I did Optifast 20 years ago and was successful. It took me 20 years to get back into this place now and here we go again. I guess I am a metaphor in that those that don't learn from history repeat it. So, here I am again, trying to lose 100 lbs. I can't believe I am in this position again in my life.

Why now? Well, I am getting close to the 300 lb mark and 20 years ago I swore never to cross the 200 lb barrier ever again. It just ticks me off. So, here I am at this juncture (also, I have very limited clothes that fit and I refuse to buy new wardrobe). I thought that with what I call the eating season (Halloween candy to Thanksgiving feast to all the baked goodies brought into my office from thanksgiving to Christmas, then Christmas itself) upon me, I would definitely migrate north of 300 lbs. So, it is now or never!

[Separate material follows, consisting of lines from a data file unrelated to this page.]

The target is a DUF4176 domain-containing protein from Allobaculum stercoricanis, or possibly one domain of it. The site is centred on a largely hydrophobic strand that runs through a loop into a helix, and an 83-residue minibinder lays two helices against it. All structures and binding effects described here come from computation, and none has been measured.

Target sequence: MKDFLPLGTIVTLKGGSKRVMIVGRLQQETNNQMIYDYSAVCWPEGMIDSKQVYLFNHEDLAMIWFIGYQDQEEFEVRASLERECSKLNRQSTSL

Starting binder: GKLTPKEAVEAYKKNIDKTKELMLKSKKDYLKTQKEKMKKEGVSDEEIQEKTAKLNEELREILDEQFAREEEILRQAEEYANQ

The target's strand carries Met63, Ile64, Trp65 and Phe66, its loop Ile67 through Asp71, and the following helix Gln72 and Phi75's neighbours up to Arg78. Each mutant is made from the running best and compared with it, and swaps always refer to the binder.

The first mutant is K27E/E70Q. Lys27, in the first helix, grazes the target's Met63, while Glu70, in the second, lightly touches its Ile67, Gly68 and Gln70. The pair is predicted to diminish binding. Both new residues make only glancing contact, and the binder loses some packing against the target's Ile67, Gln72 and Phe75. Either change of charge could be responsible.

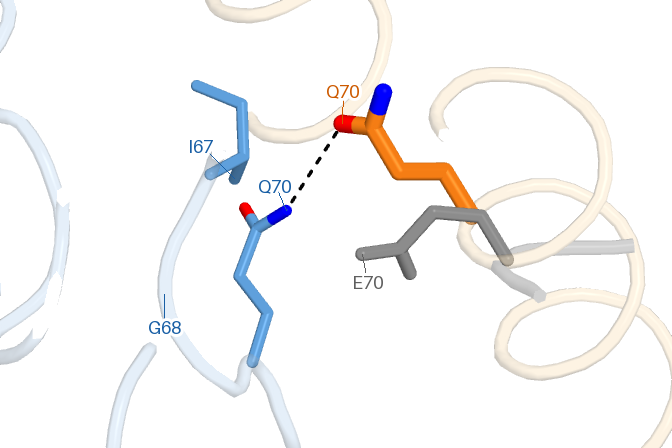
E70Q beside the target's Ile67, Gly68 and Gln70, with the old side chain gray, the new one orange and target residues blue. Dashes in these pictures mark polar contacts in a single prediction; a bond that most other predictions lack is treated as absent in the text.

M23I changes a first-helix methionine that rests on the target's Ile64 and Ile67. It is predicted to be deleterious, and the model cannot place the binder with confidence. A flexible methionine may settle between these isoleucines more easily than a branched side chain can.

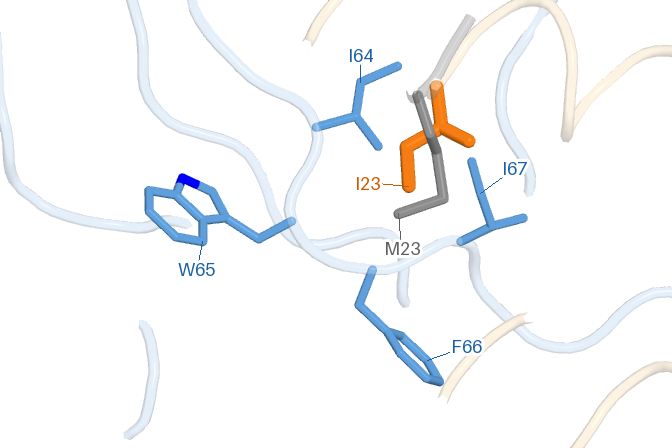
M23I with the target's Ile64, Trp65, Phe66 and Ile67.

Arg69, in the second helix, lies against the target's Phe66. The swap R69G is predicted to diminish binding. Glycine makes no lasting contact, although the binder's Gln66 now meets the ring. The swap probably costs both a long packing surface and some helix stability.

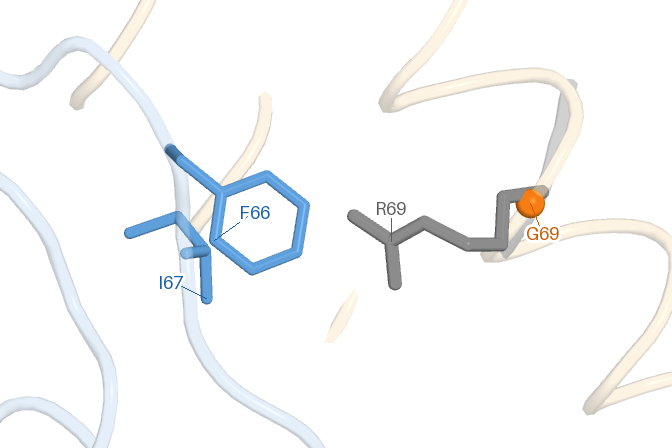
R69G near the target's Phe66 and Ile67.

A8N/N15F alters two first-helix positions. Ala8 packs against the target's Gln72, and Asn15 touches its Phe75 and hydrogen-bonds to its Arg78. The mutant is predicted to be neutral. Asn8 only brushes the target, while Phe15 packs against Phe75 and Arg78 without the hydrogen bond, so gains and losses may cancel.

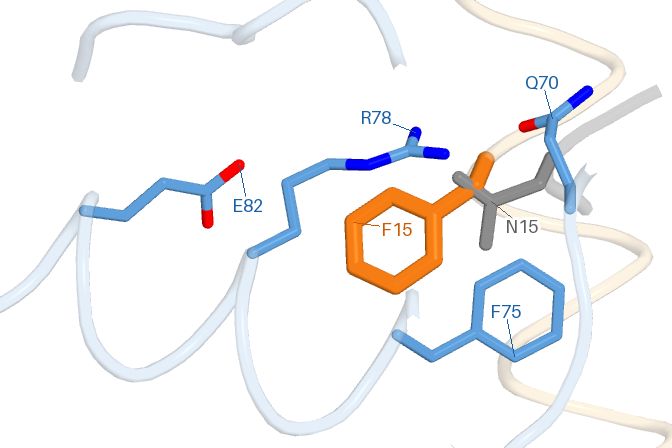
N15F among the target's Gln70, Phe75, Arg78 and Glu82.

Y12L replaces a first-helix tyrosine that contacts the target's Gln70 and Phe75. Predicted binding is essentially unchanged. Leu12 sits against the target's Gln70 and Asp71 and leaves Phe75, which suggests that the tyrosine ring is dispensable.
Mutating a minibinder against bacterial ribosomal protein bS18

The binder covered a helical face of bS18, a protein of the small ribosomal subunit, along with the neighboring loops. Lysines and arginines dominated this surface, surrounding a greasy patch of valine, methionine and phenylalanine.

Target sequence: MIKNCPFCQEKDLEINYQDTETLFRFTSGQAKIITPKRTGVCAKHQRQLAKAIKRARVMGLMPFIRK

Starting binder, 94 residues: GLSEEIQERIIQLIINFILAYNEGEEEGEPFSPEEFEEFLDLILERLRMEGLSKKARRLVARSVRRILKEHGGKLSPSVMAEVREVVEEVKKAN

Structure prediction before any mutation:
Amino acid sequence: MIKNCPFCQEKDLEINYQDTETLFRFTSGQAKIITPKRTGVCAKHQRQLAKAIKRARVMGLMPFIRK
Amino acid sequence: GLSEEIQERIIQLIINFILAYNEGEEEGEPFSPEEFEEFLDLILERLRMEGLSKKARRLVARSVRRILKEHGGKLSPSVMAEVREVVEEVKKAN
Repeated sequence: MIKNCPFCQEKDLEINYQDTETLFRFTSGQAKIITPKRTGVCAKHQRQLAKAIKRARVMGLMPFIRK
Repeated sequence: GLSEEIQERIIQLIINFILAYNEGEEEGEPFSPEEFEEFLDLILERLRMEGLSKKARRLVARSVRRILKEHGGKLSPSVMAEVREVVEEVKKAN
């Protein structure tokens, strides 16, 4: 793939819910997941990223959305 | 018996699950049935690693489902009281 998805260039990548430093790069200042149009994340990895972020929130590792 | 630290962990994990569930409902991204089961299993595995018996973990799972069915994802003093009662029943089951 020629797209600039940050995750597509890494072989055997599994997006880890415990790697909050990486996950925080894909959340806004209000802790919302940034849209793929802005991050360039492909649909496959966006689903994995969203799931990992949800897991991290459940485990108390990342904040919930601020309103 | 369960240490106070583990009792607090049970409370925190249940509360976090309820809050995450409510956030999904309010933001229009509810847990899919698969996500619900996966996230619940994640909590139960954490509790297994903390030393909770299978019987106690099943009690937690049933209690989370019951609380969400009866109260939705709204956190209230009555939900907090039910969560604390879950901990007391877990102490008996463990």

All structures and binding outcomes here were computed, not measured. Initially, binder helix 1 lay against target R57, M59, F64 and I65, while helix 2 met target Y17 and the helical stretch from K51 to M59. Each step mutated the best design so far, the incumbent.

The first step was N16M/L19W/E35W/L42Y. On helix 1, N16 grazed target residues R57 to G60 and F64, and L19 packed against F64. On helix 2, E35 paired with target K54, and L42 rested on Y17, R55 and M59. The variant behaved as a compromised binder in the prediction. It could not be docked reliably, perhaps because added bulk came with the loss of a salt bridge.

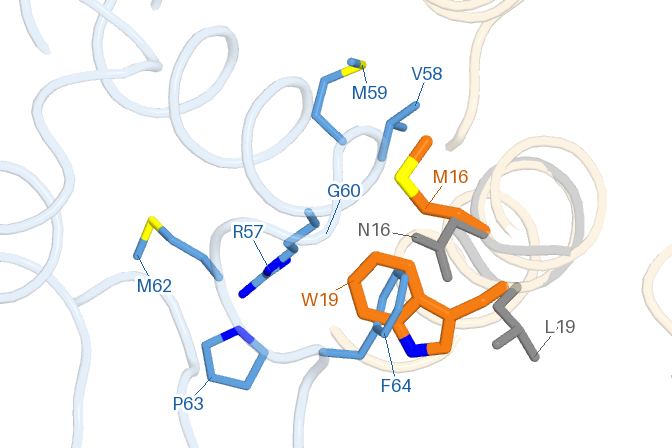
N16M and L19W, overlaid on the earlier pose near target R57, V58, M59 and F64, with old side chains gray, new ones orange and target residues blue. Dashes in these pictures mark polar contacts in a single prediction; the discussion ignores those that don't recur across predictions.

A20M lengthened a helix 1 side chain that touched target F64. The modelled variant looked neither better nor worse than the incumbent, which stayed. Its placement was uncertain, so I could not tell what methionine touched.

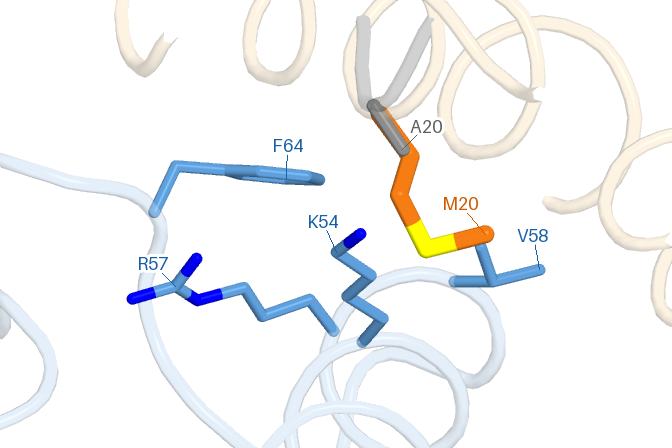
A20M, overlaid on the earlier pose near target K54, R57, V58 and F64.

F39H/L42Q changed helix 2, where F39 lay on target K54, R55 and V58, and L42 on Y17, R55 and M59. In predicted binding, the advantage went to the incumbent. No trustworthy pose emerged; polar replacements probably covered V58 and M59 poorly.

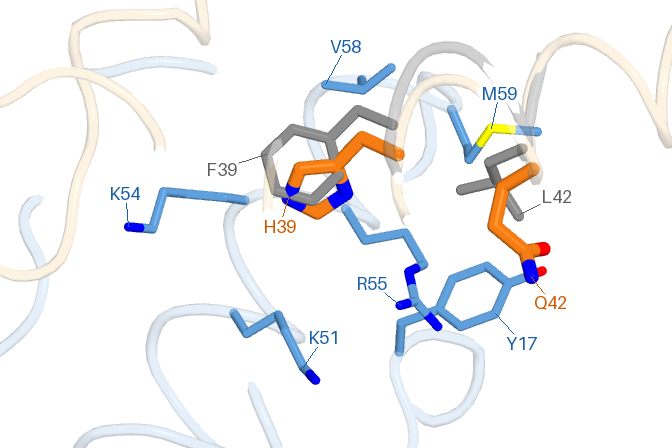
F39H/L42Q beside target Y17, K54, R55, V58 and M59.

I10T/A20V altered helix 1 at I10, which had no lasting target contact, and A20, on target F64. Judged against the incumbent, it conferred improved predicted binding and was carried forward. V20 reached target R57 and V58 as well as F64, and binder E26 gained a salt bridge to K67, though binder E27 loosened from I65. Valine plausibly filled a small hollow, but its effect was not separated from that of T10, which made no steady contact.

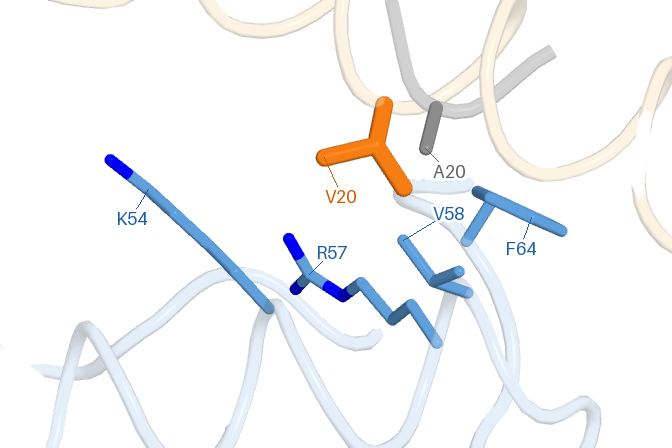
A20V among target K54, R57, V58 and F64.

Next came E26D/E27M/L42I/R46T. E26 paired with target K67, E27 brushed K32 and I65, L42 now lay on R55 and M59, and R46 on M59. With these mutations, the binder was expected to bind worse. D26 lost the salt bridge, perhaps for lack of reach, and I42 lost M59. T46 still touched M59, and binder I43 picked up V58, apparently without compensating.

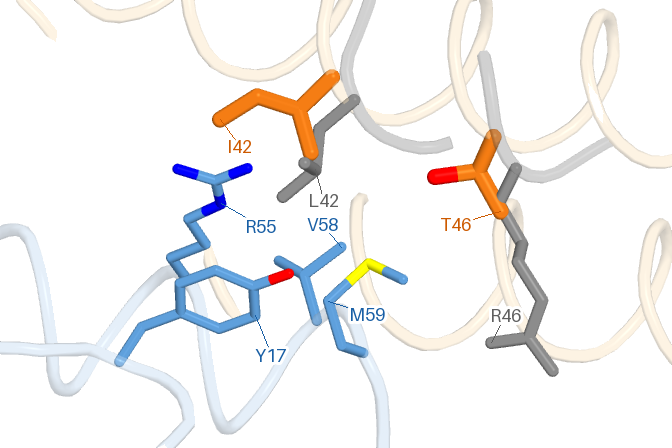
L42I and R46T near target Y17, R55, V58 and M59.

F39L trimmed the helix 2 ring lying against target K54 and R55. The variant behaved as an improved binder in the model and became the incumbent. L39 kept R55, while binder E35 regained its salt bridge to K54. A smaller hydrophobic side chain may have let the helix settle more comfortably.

Back then I was married and young. Now, I am divorced and middle aged. I do have a significant other and I will be leaning on her for support.

Why period? I admit, it will be nice to lose some weight and feel like I look good again. But mine is health driven. At my age and weight, I am a heart attack waiting to happen. It will feel good to go from a couch potato to an active person. I can recall how good it felt to exercise and to have so much energy instead of being tied all the time.

Oh well, so much for a short introuction as suggested with regards to this forum. I look forward to hearing and reading about your journies as well. I know we may stumble at times, but hopefully, we will all continue with our journies. I look forward to drawing strength from you all!